Khan, lionised as the "father" of Pakistan's atomic bomb, confessed in 2004 to selling nuclear secrets to Iran, North Korea and Libya. He was immediately pardoned but detained in his home.
In an interview with the Guardian after this morning's court ruling, the metallurgist said he had no plans to travel abroad or engage in domestic politics. Looking relaxed and well, the 72-year-old strolled in the front garden of his plush villa in Islamabad, playing with a pet dog and receiving well-wishers.
"It's a nice feeling, the worry is gone. I can lead a normal life now, as a normal citizen. It's a fine feeling," he later said by telephone.

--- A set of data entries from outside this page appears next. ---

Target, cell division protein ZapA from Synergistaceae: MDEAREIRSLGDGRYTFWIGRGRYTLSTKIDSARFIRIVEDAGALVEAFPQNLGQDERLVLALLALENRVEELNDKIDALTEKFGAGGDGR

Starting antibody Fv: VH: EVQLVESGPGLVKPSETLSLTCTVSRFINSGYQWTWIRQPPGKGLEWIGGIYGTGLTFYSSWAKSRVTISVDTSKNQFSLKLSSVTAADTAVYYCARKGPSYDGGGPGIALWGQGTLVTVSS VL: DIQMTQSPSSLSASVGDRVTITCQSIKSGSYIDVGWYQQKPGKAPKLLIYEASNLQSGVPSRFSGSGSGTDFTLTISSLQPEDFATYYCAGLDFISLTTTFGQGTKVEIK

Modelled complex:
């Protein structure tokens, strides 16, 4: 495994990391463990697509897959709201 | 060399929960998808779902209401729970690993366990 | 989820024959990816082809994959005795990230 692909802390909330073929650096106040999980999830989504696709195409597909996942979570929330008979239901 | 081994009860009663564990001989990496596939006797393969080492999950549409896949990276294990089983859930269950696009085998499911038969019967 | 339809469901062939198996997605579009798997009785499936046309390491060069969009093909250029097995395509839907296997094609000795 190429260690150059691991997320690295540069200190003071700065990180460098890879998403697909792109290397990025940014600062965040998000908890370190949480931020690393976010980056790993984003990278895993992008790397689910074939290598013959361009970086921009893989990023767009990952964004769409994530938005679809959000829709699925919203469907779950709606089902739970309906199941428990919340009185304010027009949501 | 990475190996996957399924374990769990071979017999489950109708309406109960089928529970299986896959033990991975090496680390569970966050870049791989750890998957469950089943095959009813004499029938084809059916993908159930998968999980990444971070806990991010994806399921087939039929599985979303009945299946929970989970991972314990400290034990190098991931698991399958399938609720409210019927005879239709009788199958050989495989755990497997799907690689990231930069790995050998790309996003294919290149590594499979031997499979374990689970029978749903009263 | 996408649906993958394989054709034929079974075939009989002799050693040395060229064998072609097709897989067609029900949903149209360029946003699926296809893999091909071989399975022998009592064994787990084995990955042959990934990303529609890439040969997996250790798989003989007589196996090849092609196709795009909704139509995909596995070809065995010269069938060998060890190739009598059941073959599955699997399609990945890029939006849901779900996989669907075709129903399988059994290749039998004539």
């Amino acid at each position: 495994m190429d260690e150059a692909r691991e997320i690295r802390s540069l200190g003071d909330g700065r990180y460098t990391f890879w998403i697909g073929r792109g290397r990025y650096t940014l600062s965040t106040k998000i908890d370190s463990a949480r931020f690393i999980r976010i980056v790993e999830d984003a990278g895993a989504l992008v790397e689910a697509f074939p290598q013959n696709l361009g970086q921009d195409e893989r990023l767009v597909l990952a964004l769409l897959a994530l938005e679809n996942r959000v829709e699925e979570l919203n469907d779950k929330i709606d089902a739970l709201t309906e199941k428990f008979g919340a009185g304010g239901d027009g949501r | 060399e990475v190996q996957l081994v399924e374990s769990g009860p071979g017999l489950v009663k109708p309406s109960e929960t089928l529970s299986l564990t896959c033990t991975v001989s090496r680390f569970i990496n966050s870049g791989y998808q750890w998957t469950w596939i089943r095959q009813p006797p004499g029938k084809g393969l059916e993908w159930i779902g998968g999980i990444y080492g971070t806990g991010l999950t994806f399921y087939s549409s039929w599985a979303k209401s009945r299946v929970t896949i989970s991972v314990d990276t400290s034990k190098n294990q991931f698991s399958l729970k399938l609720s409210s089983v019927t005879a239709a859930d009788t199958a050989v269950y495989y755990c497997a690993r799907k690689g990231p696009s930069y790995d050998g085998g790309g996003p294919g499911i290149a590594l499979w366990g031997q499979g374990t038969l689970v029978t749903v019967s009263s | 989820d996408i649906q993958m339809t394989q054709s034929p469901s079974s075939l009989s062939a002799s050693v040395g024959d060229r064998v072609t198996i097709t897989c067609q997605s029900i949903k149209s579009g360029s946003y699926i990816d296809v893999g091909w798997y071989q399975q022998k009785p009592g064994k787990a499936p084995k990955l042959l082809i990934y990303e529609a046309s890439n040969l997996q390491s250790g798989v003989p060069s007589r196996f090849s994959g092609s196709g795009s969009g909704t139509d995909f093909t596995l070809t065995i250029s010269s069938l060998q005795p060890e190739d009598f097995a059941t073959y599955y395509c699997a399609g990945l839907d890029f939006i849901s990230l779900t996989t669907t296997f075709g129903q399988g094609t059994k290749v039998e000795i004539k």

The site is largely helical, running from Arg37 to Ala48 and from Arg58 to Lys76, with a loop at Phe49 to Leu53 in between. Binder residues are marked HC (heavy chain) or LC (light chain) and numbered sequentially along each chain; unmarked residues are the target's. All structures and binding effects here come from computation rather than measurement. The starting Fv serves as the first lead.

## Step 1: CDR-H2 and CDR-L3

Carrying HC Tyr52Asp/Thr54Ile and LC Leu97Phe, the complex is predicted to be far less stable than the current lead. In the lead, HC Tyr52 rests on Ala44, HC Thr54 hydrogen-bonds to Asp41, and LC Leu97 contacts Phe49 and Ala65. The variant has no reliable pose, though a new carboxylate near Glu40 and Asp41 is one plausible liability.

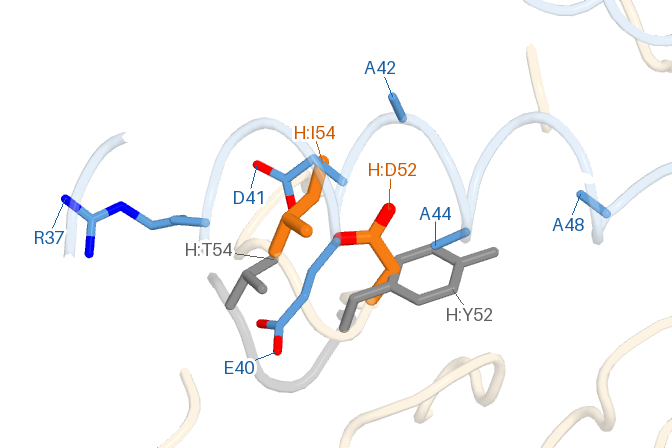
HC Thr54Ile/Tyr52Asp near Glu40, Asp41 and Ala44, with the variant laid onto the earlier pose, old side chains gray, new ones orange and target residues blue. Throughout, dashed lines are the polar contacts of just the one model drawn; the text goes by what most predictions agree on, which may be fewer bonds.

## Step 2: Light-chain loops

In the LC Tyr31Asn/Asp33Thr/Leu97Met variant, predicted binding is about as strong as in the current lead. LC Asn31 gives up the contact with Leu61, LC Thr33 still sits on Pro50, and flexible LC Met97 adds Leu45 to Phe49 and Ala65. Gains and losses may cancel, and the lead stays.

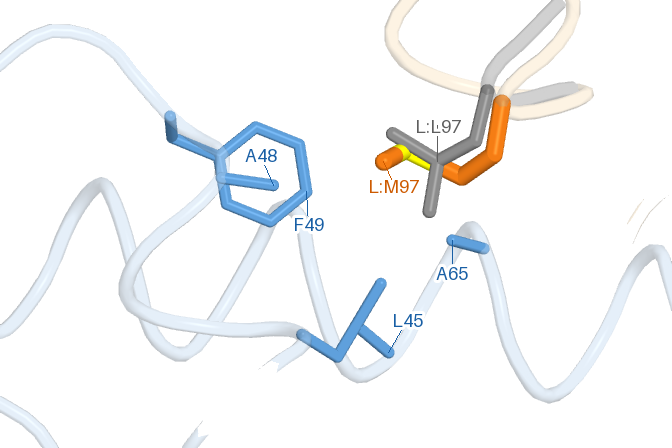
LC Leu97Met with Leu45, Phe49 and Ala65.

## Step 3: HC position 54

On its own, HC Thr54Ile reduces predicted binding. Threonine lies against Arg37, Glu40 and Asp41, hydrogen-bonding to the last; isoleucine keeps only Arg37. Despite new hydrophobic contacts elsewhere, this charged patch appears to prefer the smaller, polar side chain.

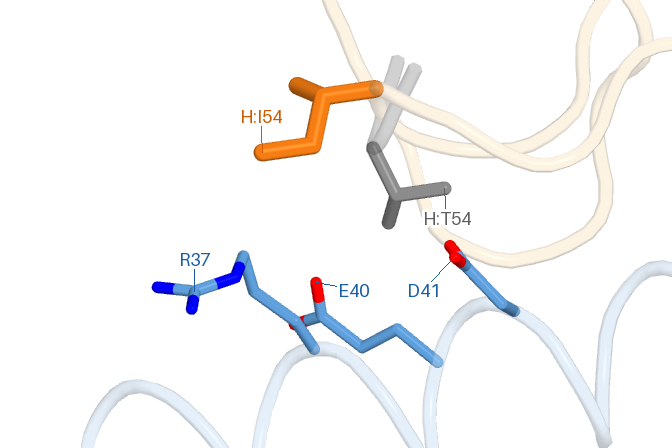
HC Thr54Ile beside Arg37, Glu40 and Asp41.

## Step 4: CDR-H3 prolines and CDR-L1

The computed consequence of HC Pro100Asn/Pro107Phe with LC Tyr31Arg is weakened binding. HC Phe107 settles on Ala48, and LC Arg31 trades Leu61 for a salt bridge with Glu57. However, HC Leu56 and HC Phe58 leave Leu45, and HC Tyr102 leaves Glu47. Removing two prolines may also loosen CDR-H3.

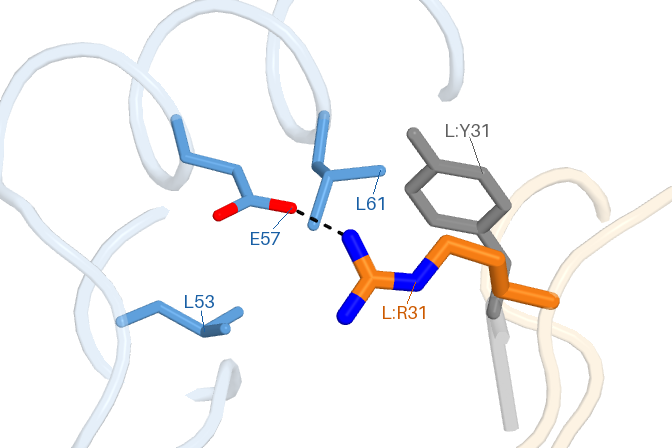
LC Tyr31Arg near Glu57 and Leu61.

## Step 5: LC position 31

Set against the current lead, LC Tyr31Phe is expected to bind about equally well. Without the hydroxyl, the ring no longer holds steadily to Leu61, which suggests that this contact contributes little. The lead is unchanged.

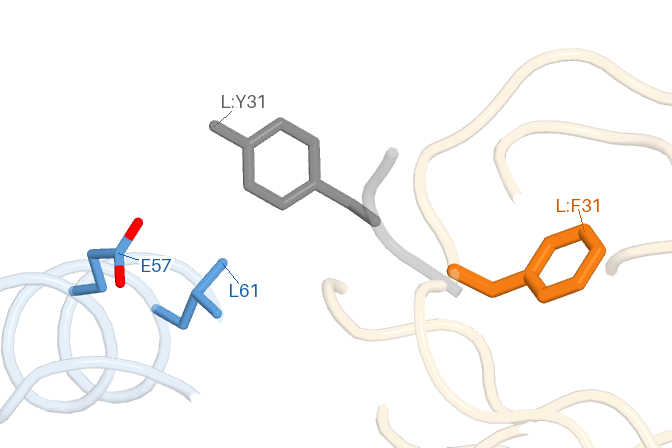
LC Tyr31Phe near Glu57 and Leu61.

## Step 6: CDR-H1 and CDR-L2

Khan was detained in early 2004 after making a televised confession to nuclear proliferation, following intense international pressure on Pakistan. His nuclear trading network had been discovered by western intelligence agents.
A national hero in Pakistan for spearheading the country's nuclear weapons programme, Khan subsequently retracted his confession.
He said that, aside from having to maintain guards around him, he had been freed with the "blessing" of the government, which had been "very helpful".
Khan has been fighting a long-running court case against his detention, saying he had not been convicted of any crime. Under the previous regime, led by the then army chief, Pervez Musharraf, he had little chance of successfully challenging his arrest, but the civilian government has been flagging its wish to see him freed.
Khan's lawyer said the high court had declared him a free citizen. "The court has said as he was not involved in nuclear proliferation or criminal activity, there is no case against him, therefore he is a free citizen," Ali Zafar said.
Last year a United Nations nuclear watchdog said Khan's network smuggled nuclear blueprints to Iran, Libya and North Korea and was active in 12 countries. Last month the US state department imposed sanctions on 13 individuals – two of them British – and three private companies because of their involvement in Khan's network.